### Description of the task
The expected output is each line in the data below that includes the string "acid".
══ Given records
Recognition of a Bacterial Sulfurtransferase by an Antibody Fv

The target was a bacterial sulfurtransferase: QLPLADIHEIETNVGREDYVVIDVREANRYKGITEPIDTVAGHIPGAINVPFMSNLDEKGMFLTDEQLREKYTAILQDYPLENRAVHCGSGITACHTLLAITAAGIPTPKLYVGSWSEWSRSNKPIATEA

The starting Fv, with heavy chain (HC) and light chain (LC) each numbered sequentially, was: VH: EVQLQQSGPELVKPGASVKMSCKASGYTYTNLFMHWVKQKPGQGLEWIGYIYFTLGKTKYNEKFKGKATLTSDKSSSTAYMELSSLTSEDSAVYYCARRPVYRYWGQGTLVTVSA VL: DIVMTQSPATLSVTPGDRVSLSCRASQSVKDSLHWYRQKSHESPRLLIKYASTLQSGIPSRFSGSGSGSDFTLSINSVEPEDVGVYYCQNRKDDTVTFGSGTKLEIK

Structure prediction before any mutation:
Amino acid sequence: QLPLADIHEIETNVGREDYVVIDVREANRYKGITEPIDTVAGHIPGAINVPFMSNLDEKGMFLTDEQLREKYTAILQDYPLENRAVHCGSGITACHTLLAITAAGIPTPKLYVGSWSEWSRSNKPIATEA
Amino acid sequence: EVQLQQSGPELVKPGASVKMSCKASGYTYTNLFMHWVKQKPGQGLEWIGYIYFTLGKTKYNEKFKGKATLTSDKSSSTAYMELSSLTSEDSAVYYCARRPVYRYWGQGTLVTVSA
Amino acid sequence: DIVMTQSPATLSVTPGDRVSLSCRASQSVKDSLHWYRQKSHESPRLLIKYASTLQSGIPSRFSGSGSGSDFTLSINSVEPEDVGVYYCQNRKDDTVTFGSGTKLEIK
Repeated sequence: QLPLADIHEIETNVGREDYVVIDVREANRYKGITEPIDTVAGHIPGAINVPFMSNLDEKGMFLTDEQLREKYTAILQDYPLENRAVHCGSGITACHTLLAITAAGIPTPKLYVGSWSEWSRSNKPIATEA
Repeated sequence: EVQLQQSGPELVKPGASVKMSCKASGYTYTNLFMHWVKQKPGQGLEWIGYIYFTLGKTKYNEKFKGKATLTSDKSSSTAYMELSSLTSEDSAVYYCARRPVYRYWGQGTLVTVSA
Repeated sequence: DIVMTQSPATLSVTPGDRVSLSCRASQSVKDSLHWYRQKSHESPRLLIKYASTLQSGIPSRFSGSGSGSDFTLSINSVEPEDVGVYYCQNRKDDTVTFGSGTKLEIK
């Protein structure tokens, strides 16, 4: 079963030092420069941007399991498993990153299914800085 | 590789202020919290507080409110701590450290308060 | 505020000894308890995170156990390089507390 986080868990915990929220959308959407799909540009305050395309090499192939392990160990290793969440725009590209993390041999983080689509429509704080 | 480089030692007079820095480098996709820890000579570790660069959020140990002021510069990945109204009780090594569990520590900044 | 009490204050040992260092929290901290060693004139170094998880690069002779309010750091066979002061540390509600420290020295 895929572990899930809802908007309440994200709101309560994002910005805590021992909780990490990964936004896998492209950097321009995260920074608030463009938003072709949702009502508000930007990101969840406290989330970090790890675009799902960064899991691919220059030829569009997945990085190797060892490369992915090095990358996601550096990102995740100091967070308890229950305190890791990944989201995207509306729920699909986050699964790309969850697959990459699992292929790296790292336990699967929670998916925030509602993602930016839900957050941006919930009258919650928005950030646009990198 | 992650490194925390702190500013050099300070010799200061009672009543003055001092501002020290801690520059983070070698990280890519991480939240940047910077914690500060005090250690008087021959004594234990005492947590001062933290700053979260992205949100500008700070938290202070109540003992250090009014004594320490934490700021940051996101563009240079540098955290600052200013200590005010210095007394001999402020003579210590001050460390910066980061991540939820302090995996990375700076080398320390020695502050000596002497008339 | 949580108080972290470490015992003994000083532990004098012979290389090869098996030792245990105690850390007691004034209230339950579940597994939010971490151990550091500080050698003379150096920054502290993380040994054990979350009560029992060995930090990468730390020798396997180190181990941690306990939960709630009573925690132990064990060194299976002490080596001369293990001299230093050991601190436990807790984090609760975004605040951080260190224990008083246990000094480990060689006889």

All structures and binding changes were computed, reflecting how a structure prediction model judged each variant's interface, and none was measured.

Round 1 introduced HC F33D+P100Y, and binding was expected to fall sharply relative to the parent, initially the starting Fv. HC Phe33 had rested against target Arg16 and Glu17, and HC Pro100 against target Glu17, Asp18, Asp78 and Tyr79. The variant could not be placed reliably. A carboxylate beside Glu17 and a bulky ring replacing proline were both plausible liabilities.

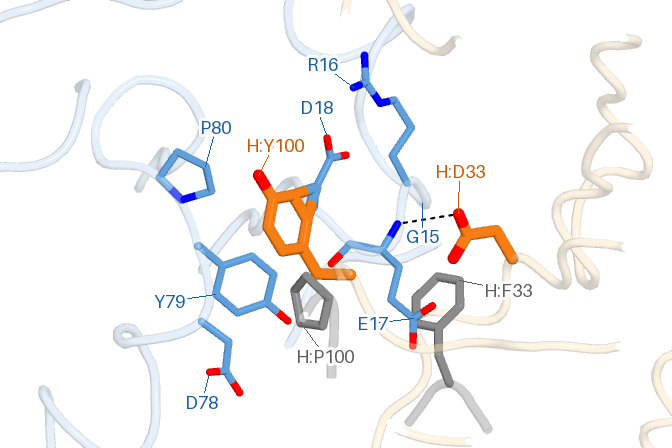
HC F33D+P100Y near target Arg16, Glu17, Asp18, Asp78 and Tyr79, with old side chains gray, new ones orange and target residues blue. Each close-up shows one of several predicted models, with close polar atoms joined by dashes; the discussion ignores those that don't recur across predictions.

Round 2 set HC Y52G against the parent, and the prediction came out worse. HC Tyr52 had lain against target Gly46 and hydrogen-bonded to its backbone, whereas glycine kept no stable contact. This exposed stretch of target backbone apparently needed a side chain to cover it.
════
### Response
Amino acid sequence: QLPLADIHEIETNVGREDYVVIDVREANRYKGITEPIDTVAGHIPGAINVPFMSNLDEKGMFLTDEQLREKYTAILQDYPLENRAVHCGSGITACHTLLAITAAGIPTPKLYVGSWSEWSRSNKPIATEA
Amino acid sequence: EVQLQQSGPELVKPGASVKMSCKASGYTYTNLFMHWVKQKPGQGLEWIGYIYFTLGKTKYNEKFKGKATLTSDKSSSTAYMELSSLTSEDSAVYYCARRPVYRYWGQGTLVTVSA
Amino acid sequence: DIVMTQSPATLSVTPGDRVSLSCRASQSVKDSLHWYRQKSHESPRLLIKYASTLQSGIPSRFSGSGSGSDFTLSINSVEPEDVGVYYCQNRKDDTVTFGSGTKLEIK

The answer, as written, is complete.